Toronto Star
Apr. 20, 2005. 01:00 AM

Lynx taking a long route home
Open with six matches on the road

Centennial Park grass not yet playable

ALLAN RYAN
SPORTS REPORTER

Still kicking around after all these years, the Toronto Lynx open their ninth season this weekend, but they'll be six games deep into their schedule before local soccer fans can check them out first-hand.

The Lynx have to visit a few places first — like Portland, Ore., and Vancouver, back-to-back this Saturday and Sunday. Then Richmond and Virginia Beach the weekend after that. And Charleston and Atlanta the weekend after that, again back-to-back.

Something about grass taking a little longer to reach playable conditions in these northerly climes.

"Normally, the Victoria Day weekend's the earliest we can get in," said director of sales and marketing Michael LeBlanc, meaning at Etobicoke's Centennial Park. "We even had to push to get in there May 15 (the home opener against the United Soccer Leagues' First Division defending champs, the Montreal Impact).
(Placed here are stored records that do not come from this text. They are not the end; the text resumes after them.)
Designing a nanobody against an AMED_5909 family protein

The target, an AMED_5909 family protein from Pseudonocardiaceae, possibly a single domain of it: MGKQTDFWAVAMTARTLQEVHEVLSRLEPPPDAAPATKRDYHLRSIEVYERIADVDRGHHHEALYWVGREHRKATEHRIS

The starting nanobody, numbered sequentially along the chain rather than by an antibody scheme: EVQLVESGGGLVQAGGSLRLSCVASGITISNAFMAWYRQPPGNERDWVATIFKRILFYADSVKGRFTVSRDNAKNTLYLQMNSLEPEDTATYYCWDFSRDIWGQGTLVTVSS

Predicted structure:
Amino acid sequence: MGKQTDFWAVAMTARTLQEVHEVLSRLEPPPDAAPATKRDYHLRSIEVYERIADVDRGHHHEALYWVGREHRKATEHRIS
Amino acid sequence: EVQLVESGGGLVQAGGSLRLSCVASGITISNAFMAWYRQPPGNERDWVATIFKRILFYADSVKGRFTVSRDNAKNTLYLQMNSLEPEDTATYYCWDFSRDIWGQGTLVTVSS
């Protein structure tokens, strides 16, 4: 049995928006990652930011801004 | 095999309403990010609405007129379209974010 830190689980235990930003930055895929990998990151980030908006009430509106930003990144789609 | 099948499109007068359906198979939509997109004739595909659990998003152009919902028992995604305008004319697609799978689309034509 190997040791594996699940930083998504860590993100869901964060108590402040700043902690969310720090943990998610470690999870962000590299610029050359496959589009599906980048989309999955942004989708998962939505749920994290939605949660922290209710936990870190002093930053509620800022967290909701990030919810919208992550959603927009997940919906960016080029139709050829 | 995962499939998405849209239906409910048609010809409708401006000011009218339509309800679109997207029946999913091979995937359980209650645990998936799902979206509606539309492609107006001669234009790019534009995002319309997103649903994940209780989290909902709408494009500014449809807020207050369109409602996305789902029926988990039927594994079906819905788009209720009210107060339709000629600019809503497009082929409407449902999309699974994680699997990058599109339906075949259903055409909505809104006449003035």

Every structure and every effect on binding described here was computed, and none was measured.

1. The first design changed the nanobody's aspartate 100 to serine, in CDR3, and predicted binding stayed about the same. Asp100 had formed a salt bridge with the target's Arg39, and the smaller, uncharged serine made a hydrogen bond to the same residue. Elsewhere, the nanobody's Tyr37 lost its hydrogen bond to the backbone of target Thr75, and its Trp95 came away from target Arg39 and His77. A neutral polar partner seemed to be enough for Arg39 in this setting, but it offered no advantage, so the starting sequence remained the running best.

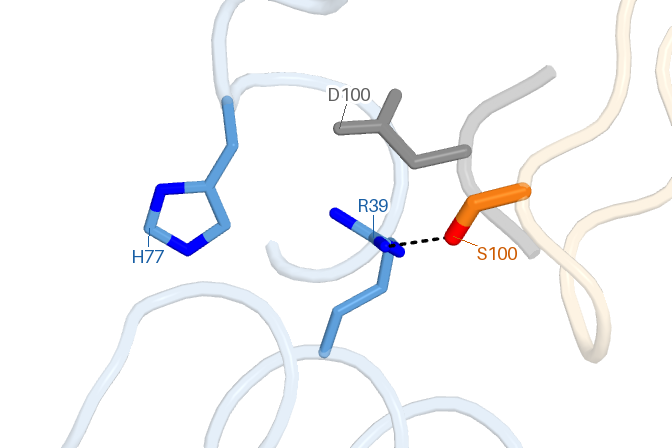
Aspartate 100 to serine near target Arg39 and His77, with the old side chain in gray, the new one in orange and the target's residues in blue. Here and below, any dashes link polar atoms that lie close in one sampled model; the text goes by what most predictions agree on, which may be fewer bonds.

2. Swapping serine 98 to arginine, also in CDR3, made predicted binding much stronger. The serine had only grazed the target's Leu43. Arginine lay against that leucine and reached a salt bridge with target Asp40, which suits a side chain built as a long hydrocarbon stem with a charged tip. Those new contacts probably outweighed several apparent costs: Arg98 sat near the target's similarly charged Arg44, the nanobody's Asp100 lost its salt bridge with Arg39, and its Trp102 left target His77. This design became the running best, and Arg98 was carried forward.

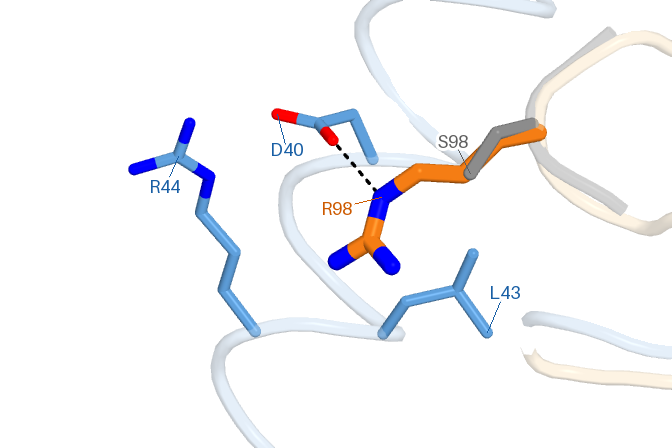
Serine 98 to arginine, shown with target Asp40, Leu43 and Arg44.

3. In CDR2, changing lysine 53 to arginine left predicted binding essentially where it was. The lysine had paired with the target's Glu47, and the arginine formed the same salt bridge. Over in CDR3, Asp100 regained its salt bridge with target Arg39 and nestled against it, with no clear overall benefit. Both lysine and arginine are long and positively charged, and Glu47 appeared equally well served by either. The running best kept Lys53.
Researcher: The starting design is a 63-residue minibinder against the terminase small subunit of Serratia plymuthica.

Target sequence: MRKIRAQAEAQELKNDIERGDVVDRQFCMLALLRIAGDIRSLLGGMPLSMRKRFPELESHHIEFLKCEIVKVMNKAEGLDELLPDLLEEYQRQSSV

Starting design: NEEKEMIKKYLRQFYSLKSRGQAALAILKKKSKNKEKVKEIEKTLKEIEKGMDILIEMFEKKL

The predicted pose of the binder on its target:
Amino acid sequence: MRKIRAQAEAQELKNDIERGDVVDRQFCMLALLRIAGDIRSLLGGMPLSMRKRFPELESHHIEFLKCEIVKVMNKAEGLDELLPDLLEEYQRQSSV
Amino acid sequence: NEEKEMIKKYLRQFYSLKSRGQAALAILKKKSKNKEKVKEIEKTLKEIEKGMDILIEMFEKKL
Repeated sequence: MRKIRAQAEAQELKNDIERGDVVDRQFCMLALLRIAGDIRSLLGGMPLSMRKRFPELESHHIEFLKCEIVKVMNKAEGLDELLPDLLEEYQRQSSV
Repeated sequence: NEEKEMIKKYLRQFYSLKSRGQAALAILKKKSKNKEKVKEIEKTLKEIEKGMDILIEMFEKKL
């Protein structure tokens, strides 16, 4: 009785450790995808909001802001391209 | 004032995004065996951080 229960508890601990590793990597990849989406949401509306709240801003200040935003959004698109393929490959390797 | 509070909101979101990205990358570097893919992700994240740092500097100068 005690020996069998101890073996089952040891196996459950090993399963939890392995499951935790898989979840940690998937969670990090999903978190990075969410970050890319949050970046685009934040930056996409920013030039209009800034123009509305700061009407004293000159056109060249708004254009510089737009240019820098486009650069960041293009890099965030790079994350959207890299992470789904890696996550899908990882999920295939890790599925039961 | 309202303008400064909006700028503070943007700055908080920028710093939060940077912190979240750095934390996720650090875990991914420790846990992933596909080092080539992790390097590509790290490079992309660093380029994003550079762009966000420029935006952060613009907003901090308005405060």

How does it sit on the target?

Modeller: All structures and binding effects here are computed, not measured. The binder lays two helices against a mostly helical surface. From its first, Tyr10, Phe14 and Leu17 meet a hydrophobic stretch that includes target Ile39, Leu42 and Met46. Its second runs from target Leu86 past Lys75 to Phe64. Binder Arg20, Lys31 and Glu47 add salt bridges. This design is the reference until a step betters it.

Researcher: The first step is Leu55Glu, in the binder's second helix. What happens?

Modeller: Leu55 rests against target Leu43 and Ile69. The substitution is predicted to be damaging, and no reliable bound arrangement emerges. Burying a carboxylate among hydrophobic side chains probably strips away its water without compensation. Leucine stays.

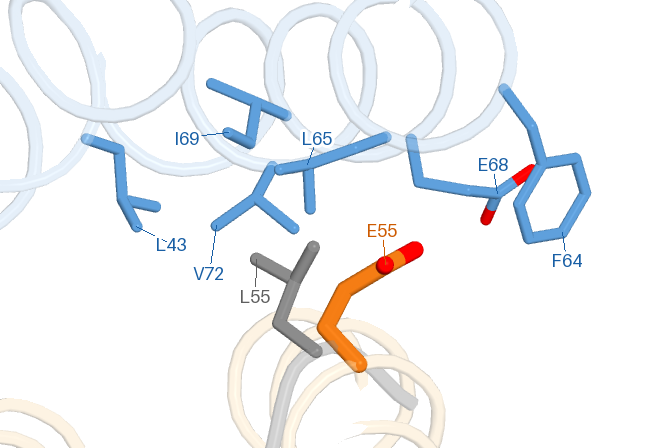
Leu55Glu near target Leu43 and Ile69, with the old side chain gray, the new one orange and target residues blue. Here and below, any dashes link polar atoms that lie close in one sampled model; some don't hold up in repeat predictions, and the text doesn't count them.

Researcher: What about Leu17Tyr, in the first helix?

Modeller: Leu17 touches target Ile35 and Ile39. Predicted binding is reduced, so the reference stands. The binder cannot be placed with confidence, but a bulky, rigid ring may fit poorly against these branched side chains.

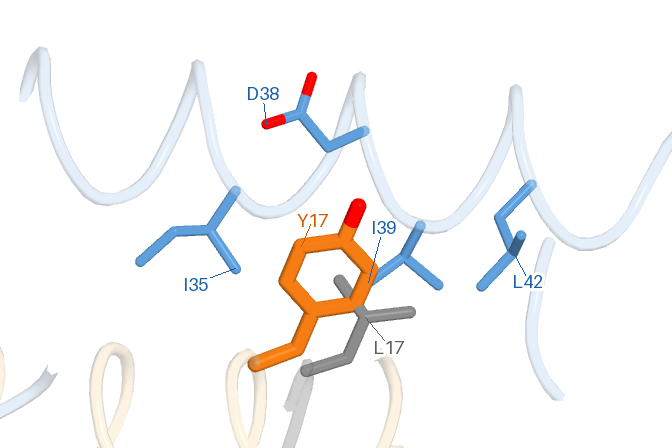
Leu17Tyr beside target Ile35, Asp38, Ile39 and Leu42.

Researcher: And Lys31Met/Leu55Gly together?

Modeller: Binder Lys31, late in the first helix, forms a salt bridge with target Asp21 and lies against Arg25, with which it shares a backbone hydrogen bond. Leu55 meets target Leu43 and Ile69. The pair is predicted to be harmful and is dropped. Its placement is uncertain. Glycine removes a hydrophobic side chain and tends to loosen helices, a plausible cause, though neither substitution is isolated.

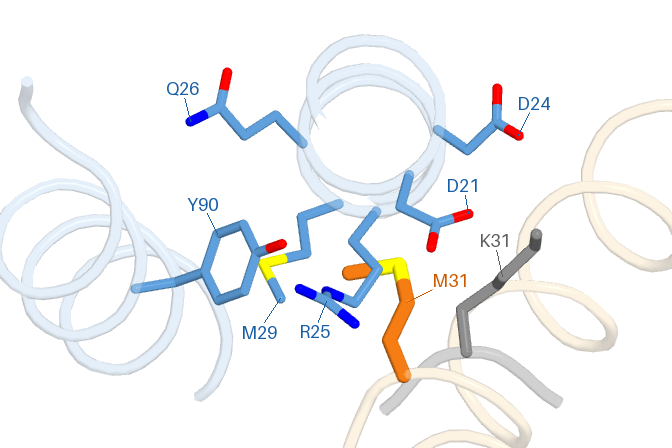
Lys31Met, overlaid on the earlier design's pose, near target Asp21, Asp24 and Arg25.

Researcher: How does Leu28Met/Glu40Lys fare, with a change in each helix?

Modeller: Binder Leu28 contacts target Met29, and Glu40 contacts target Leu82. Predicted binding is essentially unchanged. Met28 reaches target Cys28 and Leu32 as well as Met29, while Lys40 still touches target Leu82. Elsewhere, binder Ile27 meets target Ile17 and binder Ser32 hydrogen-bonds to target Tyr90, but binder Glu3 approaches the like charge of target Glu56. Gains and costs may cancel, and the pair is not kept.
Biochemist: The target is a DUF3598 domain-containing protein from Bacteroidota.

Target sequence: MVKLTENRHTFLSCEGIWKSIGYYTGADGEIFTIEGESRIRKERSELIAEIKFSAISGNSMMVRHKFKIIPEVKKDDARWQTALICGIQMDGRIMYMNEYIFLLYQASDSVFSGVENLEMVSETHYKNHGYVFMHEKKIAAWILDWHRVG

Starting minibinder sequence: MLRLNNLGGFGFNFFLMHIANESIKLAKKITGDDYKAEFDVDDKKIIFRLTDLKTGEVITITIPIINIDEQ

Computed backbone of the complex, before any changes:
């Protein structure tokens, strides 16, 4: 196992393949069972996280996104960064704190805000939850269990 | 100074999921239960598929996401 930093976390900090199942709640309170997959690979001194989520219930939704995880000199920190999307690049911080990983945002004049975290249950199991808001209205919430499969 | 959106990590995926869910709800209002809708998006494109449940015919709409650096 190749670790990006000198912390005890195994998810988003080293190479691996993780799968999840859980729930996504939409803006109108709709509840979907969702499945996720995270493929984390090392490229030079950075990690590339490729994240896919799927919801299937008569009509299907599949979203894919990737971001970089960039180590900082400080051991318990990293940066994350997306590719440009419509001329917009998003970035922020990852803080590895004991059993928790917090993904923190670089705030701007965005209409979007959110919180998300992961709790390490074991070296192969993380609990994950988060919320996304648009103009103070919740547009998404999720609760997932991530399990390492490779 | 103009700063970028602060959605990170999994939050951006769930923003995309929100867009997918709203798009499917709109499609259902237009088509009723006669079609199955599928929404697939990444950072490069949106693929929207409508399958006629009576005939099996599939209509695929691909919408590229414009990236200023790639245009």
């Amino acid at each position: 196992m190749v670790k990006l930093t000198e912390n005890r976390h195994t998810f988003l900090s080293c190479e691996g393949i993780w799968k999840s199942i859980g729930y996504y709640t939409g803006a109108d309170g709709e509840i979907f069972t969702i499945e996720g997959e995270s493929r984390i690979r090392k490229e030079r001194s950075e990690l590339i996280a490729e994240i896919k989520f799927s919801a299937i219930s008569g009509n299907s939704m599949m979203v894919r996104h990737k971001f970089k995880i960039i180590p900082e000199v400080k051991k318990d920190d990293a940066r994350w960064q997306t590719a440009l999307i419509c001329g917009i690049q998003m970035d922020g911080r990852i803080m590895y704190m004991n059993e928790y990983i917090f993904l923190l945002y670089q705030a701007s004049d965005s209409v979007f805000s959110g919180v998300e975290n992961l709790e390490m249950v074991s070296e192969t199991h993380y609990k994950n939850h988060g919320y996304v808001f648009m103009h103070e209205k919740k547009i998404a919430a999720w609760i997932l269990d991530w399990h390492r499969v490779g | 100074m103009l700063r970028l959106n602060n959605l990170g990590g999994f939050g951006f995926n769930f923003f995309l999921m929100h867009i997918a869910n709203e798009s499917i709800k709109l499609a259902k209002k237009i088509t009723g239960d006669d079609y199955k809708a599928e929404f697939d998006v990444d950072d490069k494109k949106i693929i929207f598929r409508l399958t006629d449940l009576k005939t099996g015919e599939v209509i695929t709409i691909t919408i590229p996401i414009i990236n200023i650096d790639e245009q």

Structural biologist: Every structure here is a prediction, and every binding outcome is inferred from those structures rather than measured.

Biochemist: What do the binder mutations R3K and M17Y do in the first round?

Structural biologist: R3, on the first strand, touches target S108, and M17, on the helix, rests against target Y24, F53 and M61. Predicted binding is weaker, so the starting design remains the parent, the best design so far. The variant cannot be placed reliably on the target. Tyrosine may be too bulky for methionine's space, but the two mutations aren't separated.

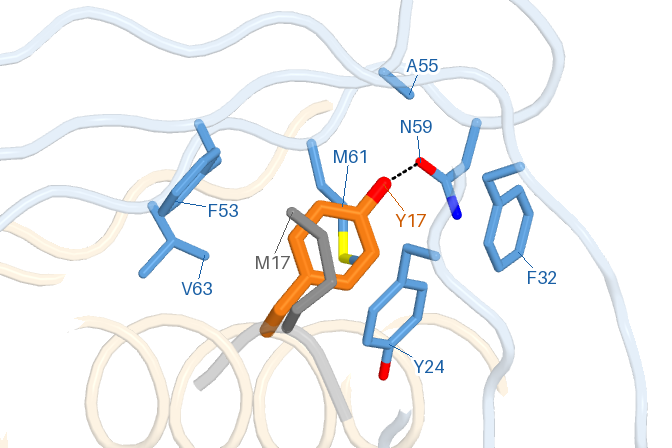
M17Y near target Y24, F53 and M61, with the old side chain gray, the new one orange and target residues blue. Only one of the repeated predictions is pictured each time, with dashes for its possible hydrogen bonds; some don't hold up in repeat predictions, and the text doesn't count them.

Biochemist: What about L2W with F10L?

"The start of the season also seems to keep getting pushed a week earlier and earlier, so, if we don't do these games on the road now, the season gets more and more crunched towards the middle.

"Then, if we're fighting for a playoff spot in August, the team's exhausted because it's playing three games a week."

Which probably won't be too unlike playing games back-to-back for each of the first three weekends.

Aware his team could find itself behind the eight-ball even before it has played a home game, new head coach Hubert Busby Jr., goalkeeper for the Lynx in 1998, has stressed fitness and will rely on speed in an attempt to reach the playoffs for the first time since 2000.

"We've done our best to simulate the back-to-back games, too," said Busby, noting the team's recent pre-season trek to Rochester last Saturday (a 2-0 loss), then a five-hour bus ride to Ottawa, where they trimmed a local amateur team 4-0.

While nine seasons is a decent enough haul for any pro soccer team in Toronto, the Lynx are counting heavily on reaching 11, when the new 25,000-seat facility opens at York University in 2007.